Arsenio saat ini tengah fokus berkutat di laptop sembari sebelah tangannya memegang ponsel yang terus berada di telinga, menandakan jika saat ini tengah bertelepon dengan seseorang. Karena rasa penasaran yang sangat besar, Eve nekat untuk menguping.
“Masalah skandal kemarin, saya yakin jika semua ini jebakan, berita yang beredar susah sekali untuk dibungkam! Hal itu membuat saya murka, apa harus saya sendiri yang turun tangan? Kalian membungkam berita begini saja tidak bisa! Saya tidak mau ada orang lain yang tahu siapa saya sebenarnya, apalagi Papah! Jadi saya beri waktu sepekan ini, semua berita antara saya dengan Eve sudah hilang tanpa jejak, mengerti?” gertak Arsenio sangat geram setelah itu mematikan ponselnya.
“Kamu sebenarnya siapa?” tanya Eve dari belakang yang membuat Arsenio terkejut.
“Se-sejak kapan anda ada di sana, Nyonya?” tanya balik Arsenio terkejut.
“Sejak daritadi, jelaskan pada saya, siapa kamu sebenarnya, Arsenio? Sejak pertama kali tiba di rumah ini, saya merasa sangat curiga, kamu ini seorang pengawal, kenapa kamu bisa memiliki semua fasilitas mewah ini? bahkan rumah kamu berada di kawasan perumahan elite, belum lagi pekerja di sini juga banyak. Semua pakaian yang kamu gunakan merupakan branded apalagi mobil pribadimu itu, termasuk mobil limited edition bukan? Aku tahu jika mobil itu hanya ada empat di dunia. Katakan, siapa kamu yang sebenarnya, Arsenio?” cecar Eve membuat Arsenio memikirkan cara agar tidak curigai.

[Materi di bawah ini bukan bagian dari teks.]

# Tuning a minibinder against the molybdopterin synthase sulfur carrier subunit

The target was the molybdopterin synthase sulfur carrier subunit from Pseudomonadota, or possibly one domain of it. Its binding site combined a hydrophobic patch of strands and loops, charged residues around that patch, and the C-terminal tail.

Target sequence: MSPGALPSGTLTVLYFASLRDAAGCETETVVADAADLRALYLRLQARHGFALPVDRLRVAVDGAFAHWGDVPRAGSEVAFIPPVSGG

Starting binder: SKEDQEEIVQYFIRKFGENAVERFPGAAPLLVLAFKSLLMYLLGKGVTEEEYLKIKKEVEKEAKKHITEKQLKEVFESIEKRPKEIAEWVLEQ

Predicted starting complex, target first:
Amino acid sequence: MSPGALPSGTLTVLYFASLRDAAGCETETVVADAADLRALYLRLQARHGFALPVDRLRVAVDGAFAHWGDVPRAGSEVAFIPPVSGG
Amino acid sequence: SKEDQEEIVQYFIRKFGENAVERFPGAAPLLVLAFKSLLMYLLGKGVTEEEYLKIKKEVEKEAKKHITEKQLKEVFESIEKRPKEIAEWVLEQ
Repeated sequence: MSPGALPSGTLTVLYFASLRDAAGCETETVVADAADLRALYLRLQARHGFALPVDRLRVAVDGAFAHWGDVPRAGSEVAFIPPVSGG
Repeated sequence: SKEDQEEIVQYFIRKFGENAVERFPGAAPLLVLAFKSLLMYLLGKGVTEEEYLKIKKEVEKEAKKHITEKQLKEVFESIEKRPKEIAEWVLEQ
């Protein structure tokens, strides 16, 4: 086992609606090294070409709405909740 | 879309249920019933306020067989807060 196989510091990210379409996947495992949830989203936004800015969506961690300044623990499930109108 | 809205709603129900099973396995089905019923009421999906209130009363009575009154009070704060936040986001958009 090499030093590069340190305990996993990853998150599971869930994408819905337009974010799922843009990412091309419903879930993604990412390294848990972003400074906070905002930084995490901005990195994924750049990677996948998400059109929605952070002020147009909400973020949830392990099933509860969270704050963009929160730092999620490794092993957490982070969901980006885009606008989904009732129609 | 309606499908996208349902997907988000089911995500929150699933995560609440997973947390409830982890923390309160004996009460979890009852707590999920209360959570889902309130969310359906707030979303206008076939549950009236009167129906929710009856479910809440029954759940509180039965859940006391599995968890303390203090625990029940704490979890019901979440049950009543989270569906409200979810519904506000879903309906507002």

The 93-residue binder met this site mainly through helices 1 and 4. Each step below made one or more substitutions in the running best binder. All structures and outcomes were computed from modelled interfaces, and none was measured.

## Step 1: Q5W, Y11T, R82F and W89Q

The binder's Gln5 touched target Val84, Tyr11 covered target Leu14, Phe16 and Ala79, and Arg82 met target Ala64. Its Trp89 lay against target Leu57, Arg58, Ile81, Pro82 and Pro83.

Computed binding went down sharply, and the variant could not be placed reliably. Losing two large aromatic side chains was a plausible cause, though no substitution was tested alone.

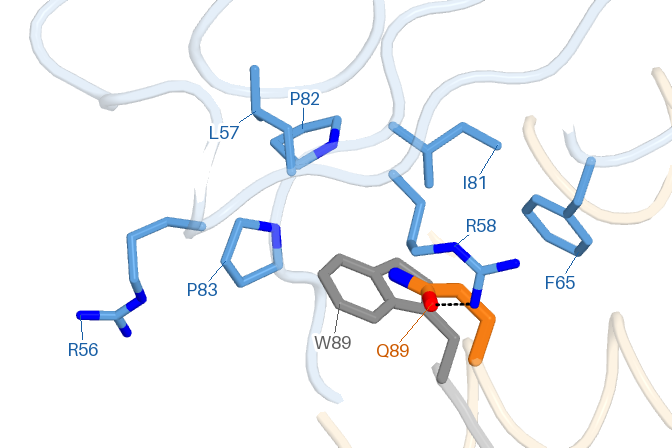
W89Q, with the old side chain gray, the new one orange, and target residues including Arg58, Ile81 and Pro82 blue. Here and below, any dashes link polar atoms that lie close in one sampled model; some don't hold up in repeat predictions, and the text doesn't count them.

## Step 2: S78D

“Anda berbicara apa, Nyonya? Saya memang pengawal pribadi anda, kenapa saya bisa memiliki kehidupan mewah serta mempekerjakan beberapa orang di rumah ini? Ya semua dari gaji sebagai pengawal yang terbilang besar, makanya saya menginvestasikan di beberapa hal, termasuk rumah ini,” jawab Arsenio dengan tenang.
“Jangan berbohong, Arsenio! Aku tahu berapa gajimu!” protes Eve yang tidak dijawab sama sekali oleh Arsenio.

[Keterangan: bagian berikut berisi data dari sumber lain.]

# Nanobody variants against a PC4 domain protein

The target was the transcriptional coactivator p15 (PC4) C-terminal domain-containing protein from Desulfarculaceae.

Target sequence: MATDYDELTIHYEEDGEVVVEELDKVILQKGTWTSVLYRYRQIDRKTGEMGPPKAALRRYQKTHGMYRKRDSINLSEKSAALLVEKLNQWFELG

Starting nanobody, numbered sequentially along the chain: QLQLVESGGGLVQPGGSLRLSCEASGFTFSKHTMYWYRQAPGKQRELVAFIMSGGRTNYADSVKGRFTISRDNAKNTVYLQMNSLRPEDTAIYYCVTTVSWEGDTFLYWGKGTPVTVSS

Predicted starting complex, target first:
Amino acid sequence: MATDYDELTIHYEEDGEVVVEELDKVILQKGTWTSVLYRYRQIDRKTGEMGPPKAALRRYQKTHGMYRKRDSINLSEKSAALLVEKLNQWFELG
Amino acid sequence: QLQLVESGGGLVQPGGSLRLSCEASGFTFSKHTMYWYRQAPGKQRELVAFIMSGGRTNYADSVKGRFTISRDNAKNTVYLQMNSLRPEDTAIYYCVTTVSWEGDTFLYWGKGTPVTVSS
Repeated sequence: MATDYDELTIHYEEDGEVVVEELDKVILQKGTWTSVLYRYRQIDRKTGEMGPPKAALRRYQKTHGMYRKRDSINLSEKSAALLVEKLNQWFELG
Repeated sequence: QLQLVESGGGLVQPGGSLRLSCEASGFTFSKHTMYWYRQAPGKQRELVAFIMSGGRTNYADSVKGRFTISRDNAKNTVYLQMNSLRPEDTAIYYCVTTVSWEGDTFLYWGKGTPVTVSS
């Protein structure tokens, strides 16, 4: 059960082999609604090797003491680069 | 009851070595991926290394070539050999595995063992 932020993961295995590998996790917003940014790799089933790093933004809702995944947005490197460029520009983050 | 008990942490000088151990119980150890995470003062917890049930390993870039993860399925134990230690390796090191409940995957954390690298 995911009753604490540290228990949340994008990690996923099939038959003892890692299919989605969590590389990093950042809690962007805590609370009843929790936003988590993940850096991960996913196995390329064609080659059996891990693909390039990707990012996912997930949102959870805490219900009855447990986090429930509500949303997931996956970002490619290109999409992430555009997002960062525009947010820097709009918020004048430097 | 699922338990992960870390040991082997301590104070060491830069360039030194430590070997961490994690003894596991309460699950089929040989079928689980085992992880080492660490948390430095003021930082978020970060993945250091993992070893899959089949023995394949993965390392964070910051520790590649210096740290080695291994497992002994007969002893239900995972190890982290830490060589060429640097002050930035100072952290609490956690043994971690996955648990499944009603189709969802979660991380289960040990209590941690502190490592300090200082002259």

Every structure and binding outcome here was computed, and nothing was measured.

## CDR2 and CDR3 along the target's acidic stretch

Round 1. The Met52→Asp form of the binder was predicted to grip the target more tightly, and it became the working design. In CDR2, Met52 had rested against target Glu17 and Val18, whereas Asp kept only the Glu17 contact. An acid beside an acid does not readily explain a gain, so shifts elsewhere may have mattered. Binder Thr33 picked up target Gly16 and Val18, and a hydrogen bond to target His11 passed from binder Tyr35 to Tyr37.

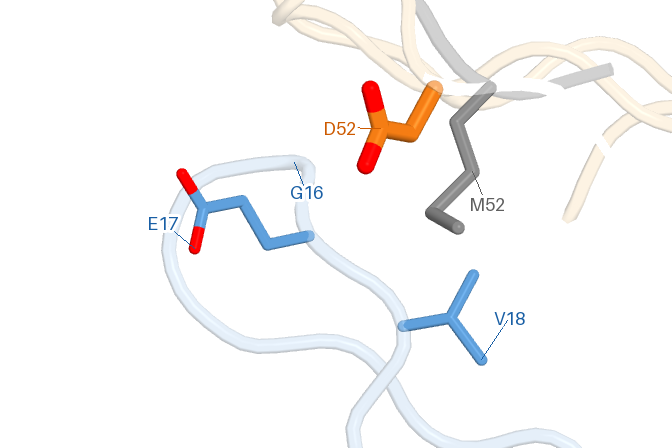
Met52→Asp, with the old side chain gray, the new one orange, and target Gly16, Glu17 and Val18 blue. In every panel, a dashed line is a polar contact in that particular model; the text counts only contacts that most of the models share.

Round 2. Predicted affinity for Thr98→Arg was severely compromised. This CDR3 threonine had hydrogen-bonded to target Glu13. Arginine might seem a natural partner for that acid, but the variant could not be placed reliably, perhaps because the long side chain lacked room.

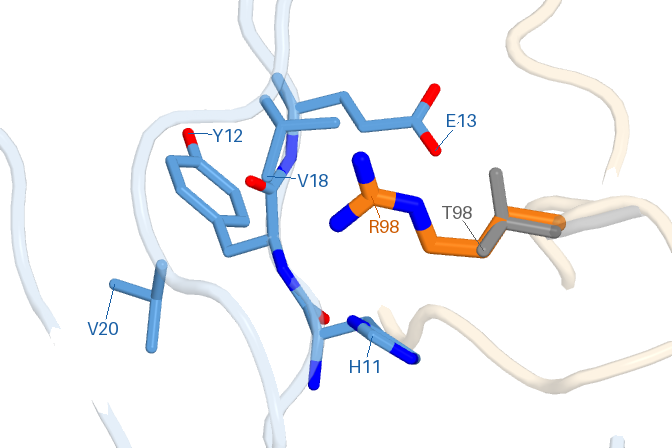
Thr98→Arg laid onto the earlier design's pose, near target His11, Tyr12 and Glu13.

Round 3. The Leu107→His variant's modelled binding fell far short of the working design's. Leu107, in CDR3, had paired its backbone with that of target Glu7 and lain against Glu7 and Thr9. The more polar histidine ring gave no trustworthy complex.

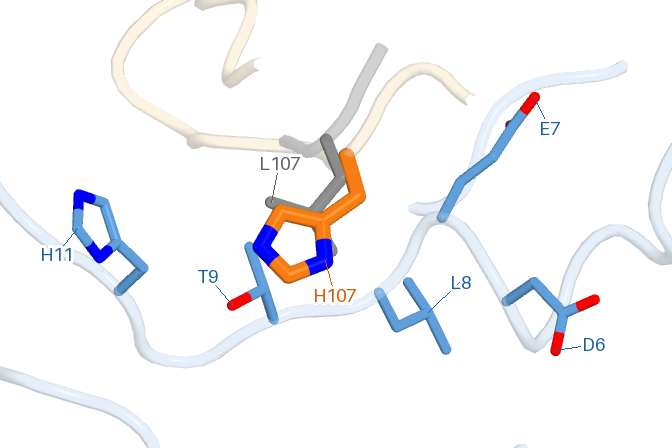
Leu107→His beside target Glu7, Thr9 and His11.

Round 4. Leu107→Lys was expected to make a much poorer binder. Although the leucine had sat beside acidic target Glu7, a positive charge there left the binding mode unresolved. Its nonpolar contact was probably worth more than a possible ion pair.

“Lalu, ketika kamu bicara tadi, mengapa mengatakan, apa harus membuka jati diri, siapa kamu sebenarnya? Saya tidak suka kebohongan, Arsenio, jadi katakan sejujurnya,” desak Eve.
“Silahkan saja anda berasumsi sesukanya, saya ada keperluan, jadi saya permisi dulu,” jawab Arsenio acuh lalu melangkahkan kaki menuju mobil mewahnya dan melesat pergi.

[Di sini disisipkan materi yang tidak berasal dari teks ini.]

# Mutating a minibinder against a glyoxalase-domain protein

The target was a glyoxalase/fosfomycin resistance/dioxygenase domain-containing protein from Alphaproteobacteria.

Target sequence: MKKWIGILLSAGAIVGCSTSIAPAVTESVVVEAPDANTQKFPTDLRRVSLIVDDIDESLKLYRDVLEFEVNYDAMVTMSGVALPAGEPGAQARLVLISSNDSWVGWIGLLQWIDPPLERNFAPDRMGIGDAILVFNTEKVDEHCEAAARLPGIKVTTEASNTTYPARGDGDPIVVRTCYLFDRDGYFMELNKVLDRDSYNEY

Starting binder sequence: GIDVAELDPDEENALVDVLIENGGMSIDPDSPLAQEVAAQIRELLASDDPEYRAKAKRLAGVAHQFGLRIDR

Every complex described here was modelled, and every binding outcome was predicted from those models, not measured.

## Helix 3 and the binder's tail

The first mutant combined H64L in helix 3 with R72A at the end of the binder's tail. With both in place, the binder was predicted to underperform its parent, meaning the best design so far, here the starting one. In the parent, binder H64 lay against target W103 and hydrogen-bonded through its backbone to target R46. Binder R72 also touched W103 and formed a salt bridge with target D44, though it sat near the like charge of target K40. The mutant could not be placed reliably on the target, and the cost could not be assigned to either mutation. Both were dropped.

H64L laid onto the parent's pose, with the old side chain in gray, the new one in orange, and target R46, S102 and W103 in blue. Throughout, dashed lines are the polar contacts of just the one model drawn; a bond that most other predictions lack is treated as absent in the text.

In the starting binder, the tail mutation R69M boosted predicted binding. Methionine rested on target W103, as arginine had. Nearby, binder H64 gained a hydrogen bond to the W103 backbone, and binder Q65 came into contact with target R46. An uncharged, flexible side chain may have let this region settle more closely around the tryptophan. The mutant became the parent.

Mengetahui jika ditinggal pergi begitu saja, Eve melangkahkan kakinya menuju kamar Arsenio yang kebetulan tidak terkunci, tujuannya untuk mencari jawaban atas rasa penasarannya.
Ketika masuk, banyak sekali buku-buku pengetahuan bahkan novel yang dikoleksi oleh pengawalnya, itu menandakan jika Arsenio gemar membaca.
Hingga tiba di satu rak, terdapat sebuah foto sekelompok orang memakai kaos hitam.
Di foto itu, ada Arsenio bersama pria seumuran ayahnya, jika dilihat lebih detail, keduanya sangat mirip, Eve menduga jika ini adalah wajah ayahnya Arsenio.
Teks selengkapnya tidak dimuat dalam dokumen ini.